Opera and ballet are highly respected arts. The Bolshoi Theater, in Moscow, is Russia's center for these arts. Especially noteworthy is the Bolshoi Ballet, a company renowned throughout the world. The Kirov Ballet (officially known as the Mariinsky Ballet), in St. Petersburg, and the Moiseyev Folk Dance Ensemble, in Moscow, are also internationally acclaimed. The leading legitimate theaters are in Moscow and St. Petersburg. There are children's theaters throughout Russia.
Russia has a number of famous museums. The Hermitage State Museum in St. Petersburg contains one of the world's foremost art collections. Other notable museums include the Tretyakov Gallery, the Kremlin Museums, the Pushkin Museum of Fine Arts, and the Museum of the Revolution, all in Moscow.

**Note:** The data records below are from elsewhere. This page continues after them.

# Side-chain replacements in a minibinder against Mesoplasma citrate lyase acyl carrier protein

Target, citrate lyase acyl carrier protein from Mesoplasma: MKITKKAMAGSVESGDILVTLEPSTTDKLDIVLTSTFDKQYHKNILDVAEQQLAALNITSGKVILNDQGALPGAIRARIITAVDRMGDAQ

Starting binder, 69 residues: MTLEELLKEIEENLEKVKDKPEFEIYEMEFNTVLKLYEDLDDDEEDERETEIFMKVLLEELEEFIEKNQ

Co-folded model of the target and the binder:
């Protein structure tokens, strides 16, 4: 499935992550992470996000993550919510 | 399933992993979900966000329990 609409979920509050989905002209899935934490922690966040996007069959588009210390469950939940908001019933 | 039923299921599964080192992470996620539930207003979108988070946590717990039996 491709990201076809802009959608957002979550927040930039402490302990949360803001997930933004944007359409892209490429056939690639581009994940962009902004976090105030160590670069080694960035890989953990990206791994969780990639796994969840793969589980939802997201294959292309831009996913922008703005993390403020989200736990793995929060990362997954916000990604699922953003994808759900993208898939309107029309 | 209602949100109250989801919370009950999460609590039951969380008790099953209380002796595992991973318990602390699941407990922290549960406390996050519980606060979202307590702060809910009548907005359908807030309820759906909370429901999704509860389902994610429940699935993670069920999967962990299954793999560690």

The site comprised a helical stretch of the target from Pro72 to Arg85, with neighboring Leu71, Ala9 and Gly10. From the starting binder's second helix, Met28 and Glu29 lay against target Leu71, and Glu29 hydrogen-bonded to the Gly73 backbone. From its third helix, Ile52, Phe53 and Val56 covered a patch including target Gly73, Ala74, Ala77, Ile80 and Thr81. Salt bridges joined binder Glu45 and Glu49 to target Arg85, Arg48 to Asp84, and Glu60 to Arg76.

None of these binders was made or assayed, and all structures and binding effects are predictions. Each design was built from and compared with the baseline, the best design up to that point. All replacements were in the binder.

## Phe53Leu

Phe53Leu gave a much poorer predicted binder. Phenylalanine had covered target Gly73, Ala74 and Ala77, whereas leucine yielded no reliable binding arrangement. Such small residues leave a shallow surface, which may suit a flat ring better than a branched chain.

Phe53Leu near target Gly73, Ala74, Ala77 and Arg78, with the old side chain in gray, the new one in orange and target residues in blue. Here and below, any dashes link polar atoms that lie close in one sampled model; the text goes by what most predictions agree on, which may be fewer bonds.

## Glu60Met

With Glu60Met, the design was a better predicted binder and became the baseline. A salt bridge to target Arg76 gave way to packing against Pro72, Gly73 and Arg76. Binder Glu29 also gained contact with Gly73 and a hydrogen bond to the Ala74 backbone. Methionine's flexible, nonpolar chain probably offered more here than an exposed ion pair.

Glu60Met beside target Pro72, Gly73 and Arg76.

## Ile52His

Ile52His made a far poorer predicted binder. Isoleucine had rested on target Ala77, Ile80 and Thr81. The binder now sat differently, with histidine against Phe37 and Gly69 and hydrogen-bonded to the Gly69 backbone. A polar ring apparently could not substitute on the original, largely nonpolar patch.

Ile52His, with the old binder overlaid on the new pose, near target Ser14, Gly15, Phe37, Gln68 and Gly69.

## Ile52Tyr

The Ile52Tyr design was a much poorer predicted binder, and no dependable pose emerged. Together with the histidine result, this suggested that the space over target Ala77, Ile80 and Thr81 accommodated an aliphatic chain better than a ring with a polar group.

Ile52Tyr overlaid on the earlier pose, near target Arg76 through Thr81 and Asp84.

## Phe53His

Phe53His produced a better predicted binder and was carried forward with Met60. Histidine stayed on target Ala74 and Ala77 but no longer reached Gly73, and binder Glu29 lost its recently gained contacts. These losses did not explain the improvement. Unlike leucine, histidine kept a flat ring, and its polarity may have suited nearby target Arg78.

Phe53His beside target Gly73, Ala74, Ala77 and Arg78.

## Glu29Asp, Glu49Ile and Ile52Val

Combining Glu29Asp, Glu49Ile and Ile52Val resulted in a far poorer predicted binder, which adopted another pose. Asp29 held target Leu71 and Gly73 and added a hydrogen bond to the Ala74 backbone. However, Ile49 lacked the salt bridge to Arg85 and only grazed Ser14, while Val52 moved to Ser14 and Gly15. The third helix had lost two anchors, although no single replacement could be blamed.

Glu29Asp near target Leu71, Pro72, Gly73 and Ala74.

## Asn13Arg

Libraries are found in most cities and towns. With more than 30 million volumes, the-Russian State Library in Moscow is Russia's largest library. Other important libraries include the Saltykov-Shchedrin Library, in St. Petersburg, and the Russian National Public Library for Science and Technology, in Moscow.

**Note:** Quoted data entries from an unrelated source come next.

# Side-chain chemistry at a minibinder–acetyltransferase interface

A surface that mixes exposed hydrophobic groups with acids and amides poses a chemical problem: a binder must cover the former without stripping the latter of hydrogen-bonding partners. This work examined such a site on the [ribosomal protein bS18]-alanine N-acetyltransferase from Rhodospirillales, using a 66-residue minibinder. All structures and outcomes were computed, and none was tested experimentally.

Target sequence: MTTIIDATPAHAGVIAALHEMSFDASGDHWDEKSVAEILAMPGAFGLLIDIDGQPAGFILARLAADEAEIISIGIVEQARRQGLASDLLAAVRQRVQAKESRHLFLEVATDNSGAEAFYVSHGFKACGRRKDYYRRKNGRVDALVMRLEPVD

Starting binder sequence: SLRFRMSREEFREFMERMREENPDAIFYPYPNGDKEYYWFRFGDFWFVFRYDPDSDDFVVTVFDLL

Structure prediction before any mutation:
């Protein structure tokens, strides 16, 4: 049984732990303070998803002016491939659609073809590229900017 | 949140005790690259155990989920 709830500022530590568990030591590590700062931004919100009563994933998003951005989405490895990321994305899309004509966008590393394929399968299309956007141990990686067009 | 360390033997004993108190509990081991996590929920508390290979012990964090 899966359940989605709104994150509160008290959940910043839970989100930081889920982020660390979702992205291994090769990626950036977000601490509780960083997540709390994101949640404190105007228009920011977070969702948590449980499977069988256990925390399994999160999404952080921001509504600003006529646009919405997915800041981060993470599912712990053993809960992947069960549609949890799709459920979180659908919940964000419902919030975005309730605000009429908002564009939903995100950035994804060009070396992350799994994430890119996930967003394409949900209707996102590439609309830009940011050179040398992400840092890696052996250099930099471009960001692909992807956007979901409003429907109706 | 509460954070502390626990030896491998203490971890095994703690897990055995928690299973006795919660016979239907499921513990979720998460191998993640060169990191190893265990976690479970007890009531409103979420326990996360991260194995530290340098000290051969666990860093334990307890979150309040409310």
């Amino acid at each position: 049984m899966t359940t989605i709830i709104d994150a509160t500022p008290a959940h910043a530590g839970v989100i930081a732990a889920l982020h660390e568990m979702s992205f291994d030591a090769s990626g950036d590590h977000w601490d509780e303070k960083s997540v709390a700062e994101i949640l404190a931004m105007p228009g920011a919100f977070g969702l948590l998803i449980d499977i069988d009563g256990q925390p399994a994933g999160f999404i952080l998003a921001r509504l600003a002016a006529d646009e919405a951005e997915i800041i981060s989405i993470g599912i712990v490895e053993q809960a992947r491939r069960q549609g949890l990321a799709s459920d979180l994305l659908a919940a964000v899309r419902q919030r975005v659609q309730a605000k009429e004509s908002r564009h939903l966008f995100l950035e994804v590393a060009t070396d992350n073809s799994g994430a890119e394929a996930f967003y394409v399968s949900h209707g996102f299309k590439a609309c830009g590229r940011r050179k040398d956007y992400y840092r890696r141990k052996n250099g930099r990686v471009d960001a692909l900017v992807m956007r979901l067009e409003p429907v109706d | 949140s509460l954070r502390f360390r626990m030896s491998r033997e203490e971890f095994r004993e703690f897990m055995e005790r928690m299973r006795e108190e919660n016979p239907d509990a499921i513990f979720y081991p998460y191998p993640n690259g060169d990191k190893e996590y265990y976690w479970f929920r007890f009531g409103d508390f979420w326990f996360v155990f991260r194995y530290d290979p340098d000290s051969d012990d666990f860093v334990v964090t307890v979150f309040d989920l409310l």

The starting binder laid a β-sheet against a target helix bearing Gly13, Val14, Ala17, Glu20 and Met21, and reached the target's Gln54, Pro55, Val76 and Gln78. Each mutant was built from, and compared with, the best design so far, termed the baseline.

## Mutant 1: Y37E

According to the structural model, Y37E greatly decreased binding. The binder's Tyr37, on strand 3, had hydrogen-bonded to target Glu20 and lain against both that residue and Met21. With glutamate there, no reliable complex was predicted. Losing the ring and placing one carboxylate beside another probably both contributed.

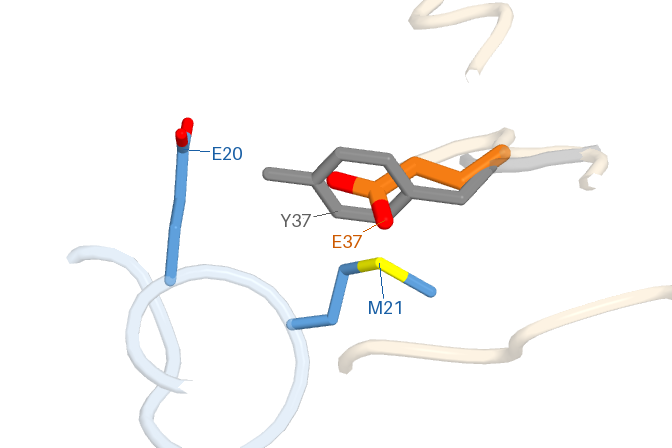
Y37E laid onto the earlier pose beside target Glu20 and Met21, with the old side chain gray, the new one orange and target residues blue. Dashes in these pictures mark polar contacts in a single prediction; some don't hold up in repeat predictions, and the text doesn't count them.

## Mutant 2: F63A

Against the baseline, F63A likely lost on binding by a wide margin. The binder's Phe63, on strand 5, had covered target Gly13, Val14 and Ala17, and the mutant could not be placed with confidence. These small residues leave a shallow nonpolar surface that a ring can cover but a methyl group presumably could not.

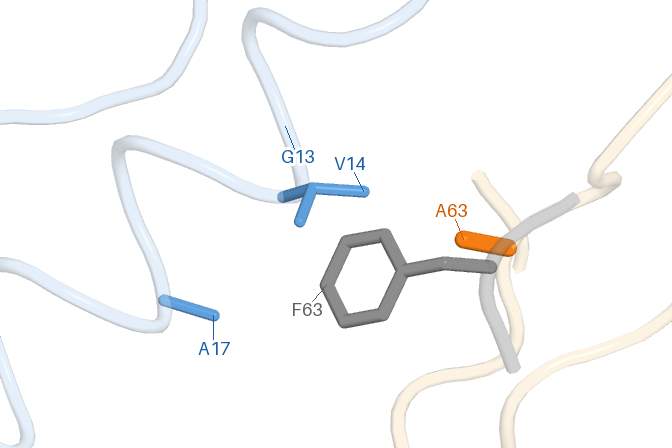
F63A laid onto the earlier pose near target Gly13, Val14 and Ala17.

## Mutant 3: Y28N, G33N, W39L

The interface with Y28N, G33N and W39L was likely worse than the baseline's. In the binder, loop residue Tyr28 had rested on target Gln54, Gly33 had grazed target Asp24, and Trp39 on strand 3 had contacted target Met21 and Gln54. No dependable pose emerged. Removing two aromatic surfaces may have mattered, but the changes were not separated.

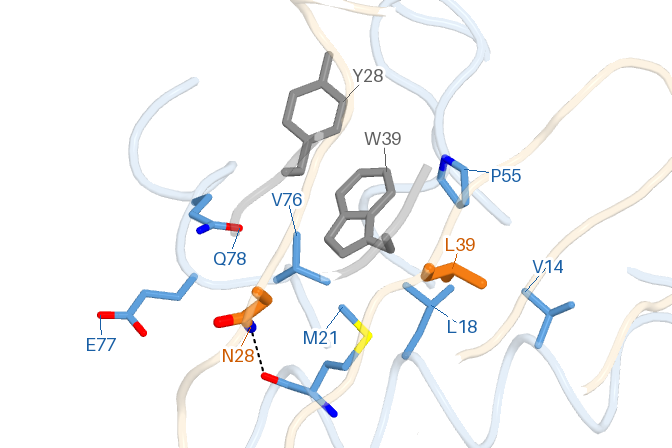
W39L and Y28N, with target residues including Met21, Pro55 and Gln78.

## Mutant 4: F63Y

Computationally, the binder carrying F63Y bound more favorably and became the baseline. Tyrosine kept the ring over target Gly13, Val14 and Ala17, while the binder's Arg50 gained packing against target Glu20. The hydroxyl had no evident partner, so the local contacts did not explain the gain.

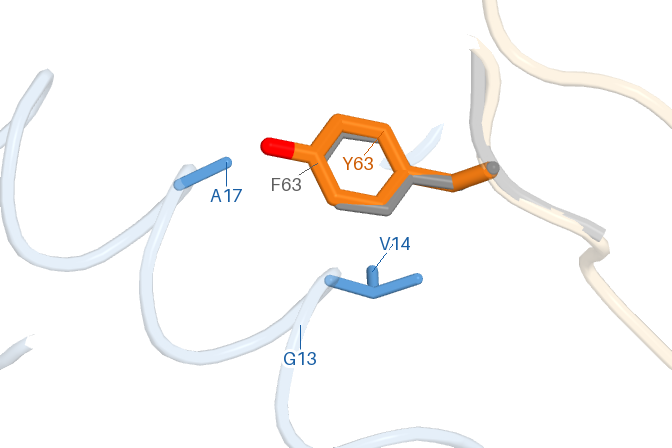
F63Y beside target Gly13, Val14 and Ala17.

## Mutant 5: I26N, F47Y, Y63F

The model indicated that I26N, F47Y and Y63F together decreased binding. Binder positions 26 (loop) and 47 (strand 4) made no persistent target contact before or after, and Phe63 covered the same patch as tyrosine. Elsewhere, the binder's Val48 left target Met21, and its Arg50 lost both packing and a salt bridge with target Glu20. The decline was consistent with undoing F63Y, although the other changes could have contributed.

The 18th and 19th centuries brought brilliant developments in Russian poetry and prose. Romantic poetry reached its heights with Mikhail Lermontov and Aleksander Pushkin. Realistic fiction, reflecting social and political unrest, was best developed in the novels, plays, and short stories of Nikolai Gogol, Ivan Turgenev, Fyodor Dostoyevsky, and Leo Tolstoy. Anton Chekhov is considered Russia's greatest playwright and one of the world's leading fiction writers. Outstanding writers active in the 20th century have included Maxim Gorky, the poet Anna Akhmatova, and Nobel Prize winners Ivan Bunin, Boris Pasternak, Mikhail Sholokhov, and Aleksandr Solzhenitsyn.

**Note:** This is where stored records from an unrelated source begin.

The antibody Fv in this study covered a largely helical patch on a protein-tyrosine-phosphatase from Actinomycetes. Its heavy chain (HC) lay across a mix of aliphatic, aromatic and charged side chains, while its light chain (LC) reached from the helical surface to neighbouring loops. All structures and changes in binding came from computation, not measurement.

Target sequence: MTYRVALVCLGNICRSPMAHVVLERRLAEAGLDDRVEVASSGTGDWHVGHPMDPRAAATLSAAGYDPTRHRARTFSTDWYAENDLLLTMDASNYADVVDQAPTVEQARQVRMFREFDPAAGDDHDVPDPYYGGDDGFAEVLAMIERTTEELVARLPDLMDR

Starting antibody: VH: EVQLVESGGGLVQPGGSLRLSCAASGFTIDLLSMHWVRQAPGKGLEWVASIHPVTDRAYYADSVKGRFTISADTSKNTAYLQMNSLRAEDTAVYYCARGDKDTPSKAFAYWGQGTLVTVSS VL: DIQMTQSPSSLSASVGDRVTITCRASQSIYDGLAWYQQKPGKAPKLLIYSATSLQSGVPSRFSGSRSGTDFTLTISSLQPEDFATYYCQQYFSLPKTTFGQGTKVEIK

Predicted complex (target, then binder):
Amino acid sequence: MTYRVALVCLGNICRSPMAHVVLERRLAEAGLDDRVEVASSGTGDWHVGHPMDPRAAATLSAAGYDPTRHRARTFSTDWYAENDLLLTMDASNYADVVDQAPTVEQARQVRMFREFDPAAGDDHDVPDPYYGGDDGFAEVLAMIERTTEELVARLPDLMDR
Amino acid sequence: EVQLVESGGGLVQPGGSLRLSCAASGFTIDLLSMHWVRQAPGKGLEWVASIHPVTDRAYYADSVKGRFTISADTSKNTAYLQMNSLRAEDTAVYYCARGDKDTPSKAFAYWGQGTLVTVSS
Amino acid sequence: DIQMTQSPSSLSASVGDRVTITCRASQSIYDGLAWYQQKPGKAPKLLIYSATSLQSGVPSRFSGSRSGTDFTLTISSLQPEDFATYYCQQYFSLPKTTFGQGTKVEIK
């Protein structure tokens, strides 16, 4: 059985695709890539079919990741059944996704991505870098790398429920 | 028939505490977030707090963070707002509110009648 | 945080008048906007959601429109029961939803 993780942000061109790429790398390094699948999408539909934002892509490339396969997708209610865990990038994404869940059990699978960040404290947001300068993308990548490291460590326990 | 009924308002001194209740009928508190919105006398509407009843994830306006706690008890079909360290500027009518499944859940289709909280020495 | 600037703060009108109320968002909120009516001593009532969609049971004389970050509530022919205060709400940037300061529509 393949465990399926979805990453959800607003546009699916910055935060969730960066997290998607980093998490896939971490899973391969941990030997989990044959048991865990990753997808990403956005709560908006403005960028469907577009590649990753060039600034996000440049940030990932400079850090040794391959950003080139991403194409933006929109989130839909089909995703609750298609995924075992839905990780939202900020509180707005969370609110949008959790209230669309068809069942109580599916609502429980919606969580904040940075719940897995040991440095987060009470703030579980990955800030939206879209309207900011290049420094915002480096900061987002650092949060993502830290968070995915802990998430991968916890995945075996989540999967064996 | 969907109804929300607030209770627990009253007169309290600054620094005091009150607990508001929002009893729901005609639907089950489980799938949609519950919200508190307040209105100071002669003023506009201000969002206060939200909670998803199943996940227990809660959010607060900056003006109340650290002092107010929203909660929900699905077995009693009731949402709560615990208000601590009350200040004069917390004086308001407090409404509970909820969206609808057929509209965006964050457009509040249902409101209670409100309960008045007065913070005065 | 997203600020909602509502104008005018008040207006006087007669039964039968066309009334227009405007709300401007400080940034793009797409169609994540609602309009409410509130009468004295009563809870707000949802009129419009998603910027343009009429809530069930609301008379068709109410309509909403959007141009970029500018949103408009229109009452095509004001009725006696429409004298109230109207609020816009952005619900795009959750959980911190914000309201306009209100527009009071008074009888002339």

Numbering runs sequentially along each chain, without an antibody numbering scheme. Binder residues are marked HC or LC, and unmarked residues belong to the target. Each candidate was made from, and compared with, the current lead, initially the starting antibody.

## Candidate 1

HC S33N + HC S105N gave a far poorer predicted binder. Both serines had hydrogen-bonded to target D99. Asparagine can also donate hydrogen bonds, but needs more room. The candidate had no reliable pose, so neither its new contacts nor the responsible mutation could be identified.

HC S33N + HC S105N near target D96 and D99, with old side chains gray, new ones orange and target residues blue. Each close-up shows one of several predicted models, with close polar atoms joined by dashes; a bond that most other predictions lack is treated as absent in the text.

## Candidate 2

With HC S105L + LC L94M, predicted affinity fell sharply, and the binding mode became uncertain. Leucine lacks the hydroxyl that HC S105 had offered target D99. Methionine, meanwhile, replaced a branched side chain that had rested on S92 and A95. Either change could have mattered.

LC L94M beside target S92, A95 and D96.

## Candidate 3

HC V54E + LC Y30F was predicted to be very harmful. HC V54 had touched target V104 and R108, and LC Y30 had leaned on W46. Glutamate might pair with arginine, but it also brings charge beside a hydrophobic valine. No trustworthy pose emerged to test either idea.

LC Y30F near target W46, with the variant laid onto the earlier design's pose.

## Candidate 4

Russian composers have produced many of the world's great symphonies, concertos, operas, and ballets. Mikhail Glinka is regarded as the father of nationalistic music in Russia. Also nationalistic is the music of such mid-19th-century composers as Aleksandr Borodin, Modest Mussorgsky, and Nikolai Rimski-Korsakov. The melodic music of Sergei Rachmaninoff and Peter Ilich Tchaikovsky is among the best loved in the world. Noted 20th-century composers include Igor Stravinsky, Sergei Prokofiev, Dimitri Shostakovich, and Aram Khachaturian.
Russia has also produced outstanding performing artists. Among them were the pianist Anton Rubinstein, the basso Fyodor Chaliapin, and the conductor Serge Koussevitzky. Violinist David Oistrakh and pianists Emil Gilels and Sviatoslav Richter are among the many who had become prominent by the 1950's. Performers who won acclaim in the second half of the 20th century include the cellist and conductor Mstislav Rostropovich, the pianist Vladimir Ashkenazy, and the conductor Maxim Shostakovich.
Modern ballet is greatly indebted to the work of impresario Sergei Diaghilev and choreographer Michel Fokine. Anna Pavlova and Vaslav Nijinsky are ballet immortals. In the theater Konstantin Stanislavsky was a famed actor and director.
Imperial Russia was famous for its religious paintings, especially for its brilliantly colored icons. Andrei Rublev (1360?-1430) is considered to have been the greatest Russian icon painter. Constructivism and Suprematism, 20th-century art movements, began in Russia. Noted 20th-century Russian artists include sculptors Vladimir Tatlin and Naum Gabo and painters Wassily Kandinsky, Marc Chagall, and Pavel Tchelitchew.
Leaders of Imperial Russia supported science from the time of Peter the Great. The most eminent Russian scientist of the 18th century was Mikhail Lomonosov. Lomonosov, who was also a writer and linguist, is considered to be Russia's first great scientist. During the 19th and early 20th centuries came several scientific achievements. Dmitri Mendeleev devised the periodic table of chemical elements. Ivan Pavlov, Nobel Prize-winning physiologist, pioneered studies of the conditioned reflex. Other notable scientists include Aleksandr Butlerov (chemist), Nikolai Lobachevsky (mathematician), Vasili Dokuchayev (soil scientist), Kliment Timiryazev (biologist), and Konstantin Tsiolkovsky ("father of space travel").